The panel also placed an emphasis on the new-found security concerns of storing users' personal information and the potential liability it poses if its harvested or maliciously accessed. Even thumbs drives can pose major problems for companies that house sensitive information; we're all aware of how easy it is for one disgruntled private to supply classified information to Wikileaks.
2 thoughts emerged as the most prescient of the day:
"Moore's law will break down in our lifetime," said George Mathew of Alteryx. "It's already happening," chimed in Elliot Turner of AlchemyAPI, "advanced research methods have already outpaced it, just look at the current generation GPU driven parallel computation." This revelation was a bit stunning, but makes sense. At some point in the near future, we're going to see the limits of what can be done by computers and databases from a processing and speed, even on a large scale. At the same time that's happening, the amount of data that's generated to solve business problems is only getting bigger, and the next generation of solutions are going to be build on the research foundations that are being built today, and an even larger emphasis on machine learning and unsupervised analytics will ultimately help to narrow the range of "big data" that we'll need to work with.

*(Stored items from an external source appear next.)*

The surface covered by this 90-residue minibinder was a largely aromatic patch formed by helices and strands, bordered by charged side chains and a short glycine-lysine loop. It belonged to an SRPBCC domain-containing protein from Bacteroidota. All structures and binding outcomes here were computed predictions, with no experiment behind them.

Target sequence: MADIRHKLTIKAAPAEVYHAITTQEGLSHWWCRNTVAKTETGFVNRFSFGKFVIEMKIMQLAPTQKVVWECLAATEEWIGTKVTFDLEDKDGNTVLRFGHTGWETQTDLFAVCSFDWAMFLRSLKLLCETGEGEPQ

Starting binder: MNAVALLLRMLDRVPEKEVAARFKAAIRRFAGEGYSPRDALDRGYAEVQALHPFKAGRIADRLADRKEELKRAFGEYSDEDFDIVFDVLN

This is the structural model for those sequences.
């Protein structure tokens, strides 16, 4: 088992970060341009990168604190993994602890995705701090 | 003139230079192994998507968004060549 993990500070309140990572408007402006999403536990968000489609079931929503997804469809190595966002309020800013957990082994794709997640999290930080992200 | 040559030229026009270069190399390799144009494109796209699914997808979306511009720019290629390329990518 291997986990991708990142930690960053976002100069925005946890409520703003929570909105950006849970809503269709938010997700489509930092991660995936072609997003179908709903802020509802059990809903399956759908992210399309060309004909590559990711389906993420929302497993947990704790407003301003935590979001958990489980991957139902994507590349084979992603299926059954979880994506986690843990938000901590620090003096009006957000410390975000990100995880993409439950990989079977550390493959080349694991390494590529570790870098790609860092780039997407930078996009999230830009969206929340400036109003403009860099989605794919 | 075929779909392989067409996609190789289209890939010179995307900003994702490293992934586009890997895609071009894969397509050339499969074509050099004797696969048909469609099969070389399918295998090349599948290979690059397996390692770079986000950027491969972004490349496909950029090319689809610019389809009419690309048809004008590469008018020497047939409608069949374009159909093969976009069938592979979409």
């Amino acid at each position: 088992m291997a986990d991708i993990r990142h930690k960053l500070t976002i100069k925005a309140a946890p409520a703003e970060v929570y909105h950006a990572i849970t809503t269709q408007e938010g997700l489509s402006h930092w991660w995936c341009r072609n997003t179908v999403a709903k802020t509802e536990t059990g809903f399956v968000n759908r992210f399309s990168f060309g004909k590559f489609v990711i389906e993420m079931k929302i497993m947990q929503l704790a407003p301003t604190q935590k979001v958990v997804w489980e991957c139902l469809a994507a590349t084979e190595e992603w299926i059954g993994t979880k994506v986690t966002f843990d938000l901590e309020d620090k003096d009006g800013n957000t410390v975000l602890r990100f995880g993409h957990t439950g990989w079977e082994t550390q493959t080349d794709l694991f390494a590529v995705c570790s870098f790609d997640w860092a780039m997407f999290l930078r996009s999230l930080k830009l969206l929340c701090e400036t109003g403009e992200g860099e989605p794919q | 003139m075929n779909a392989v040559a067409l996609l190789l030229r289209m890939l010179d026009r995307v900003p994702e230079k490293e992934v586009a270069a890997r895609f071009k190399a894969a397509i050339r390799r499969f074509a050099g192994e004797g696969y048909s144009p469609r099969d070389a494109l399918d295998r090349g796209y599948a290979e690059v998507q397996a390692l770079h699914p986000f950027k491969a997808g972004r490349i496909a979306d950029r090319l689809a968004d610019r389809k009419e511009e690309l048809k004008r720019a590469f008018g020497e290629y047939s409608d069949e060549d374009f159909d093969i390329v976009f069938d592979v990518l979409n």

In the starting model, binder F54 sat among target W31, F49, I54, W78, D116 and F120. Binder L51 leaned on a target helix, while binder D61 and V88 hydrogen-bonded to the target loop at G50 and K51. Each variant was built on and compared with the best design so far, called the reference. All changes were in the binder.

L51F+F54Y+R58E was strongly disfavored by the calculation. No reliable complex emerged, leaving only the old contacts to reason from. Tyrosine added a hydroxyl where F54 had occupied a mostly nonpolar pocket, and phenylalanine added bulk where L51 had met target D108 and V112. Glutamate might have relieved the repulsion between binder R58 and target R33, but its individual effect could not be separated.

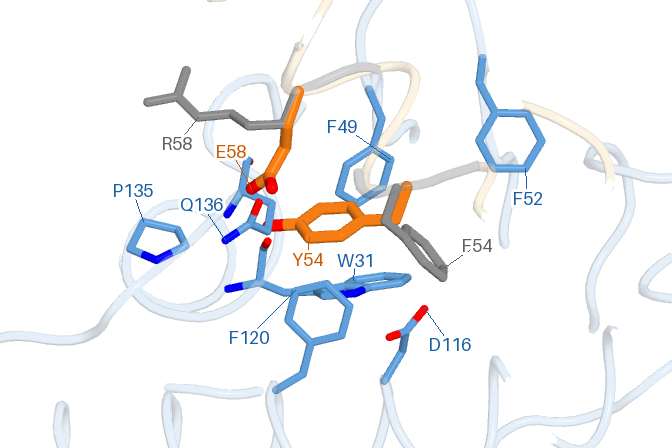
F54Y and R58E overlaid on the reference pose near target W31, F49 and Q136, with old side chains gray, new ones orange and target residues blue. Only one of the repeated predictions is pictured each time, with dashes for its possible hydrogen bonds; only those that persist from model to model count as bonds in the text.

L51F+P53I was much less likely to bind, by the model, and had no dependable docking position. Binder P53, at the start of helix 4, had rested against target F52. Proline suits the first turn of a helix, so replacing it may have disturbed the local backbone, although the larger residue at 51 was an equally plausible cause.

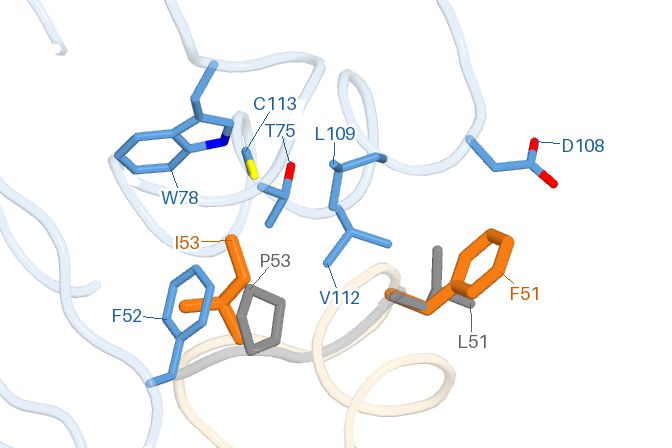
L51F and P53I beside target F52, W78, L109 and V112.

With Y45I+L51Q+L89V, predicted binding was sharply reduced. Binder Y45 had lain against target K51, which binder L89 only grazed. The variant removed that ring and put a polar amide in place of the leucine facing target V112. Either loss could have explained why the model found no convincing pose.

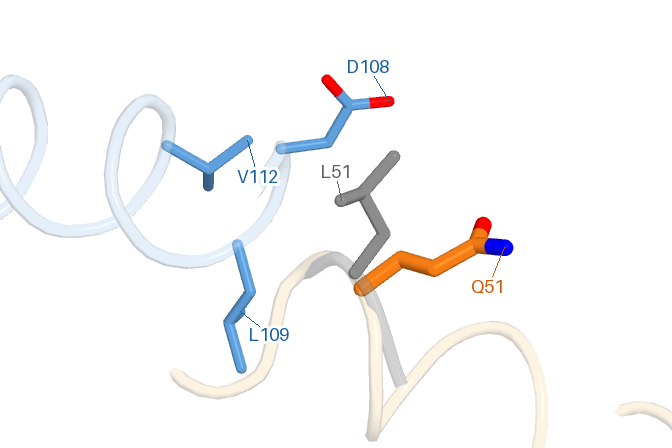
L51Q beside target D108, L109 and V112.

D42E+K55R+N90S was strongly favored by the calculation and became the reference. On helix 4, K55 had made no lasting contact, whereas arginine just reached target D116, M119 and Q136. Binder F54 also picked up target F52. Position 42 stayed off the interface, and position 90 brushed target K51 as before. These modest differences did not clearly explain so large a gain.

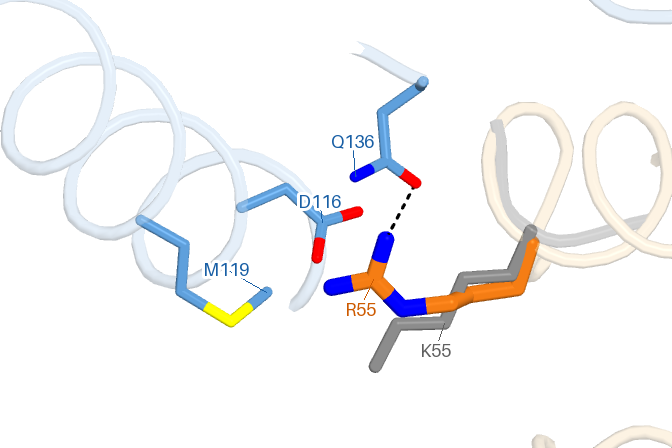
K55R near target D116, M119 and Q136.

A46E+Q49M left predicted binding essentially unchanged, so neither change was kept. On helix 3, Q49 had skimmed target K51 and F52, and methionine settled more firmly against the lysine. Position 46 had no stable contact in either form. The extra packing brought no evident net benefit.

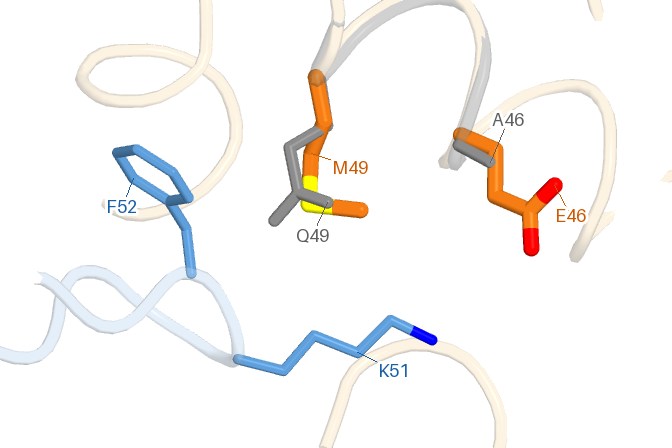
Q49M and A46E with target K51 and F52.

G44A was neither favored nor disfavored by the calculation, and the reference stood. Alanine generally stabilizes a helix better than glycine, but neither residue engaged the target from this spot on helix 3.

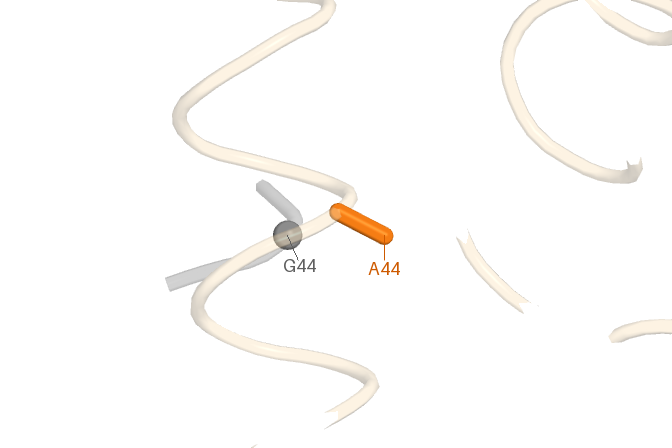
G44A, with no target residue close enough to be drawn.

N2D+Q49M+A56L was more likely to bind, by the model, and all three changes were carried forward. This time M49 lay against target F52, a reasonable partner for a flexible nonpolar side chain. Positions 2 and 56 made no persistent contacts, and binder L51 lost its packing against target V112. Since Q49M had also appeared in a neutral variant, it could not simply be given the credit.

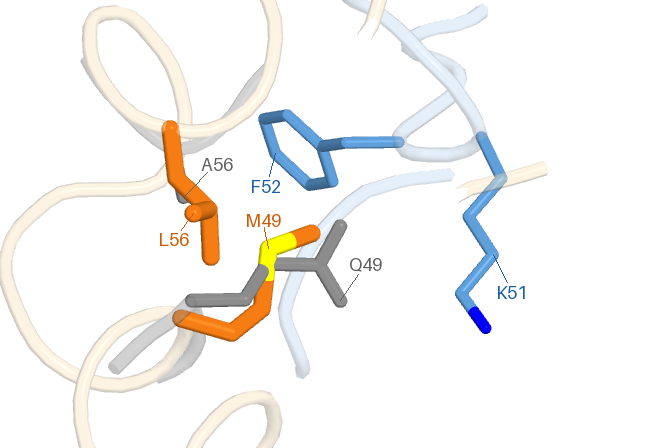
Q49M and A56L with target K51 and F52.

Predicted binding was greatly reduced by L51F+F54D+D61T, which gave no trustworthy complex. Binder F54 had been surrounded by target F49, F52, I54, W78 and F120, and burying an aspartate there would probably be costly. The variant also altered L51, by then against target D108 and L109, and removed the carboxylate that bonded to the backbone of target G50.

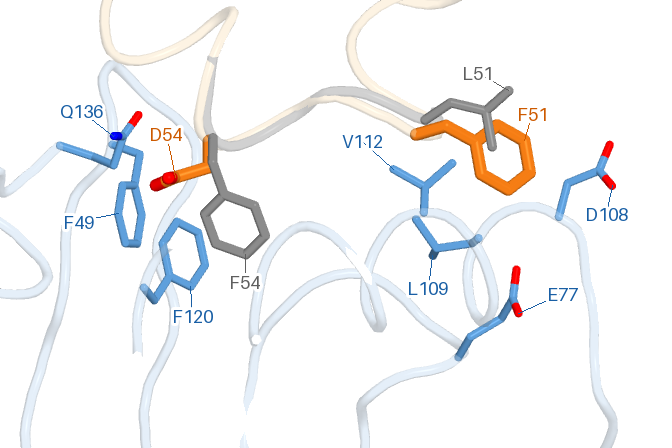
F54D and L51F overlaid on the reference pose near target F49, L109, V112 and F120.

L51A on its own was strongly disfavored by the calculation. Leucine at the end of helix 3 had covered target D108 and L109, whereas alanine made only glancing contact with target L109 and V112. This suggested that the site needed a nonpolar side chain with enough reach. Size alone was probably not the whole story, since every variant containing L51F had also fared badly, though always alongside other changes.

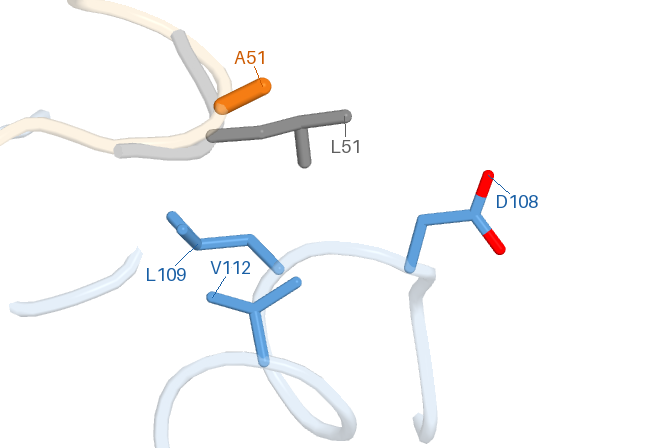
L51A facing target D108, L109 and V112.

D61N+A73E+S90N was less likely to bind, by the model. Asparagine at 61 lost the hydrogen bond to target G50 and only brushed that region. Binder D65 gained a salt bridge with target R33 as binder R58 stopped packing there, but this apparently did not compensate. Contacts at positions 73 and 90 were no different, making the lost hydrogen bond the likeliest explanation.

And to paraphrase Greg Greenstreet, "Nosql vs SQL is essentially a joke played on us by people with extremist views." That was by far the most interesting sentiment that emerged from the panels, but I think it's a fitting description of some of the problems and hype surrounding Big Data–the engineering problems are more or less the same anywhere in the stack, and things will get easier or harder depending on the choice of tooling you use to solve your problems.
The Big Data Dig In was an interesting event to attend and participate in. I had expected a bigger focus on the nuts-and-bolts how to to solve big data problems (and was surpised at the notable lack of mention of high performance key-value stores like Redis or bleeding edge stores like RethinkDB).
The best take-away, however, was that Startup Colorado and the University of Colorado are both committed to fostering a relationship with the community at large in order to solve difficult problems and cut through the hype and FUD surrounding "hot" topics like big data. I'm looking forward to their next event!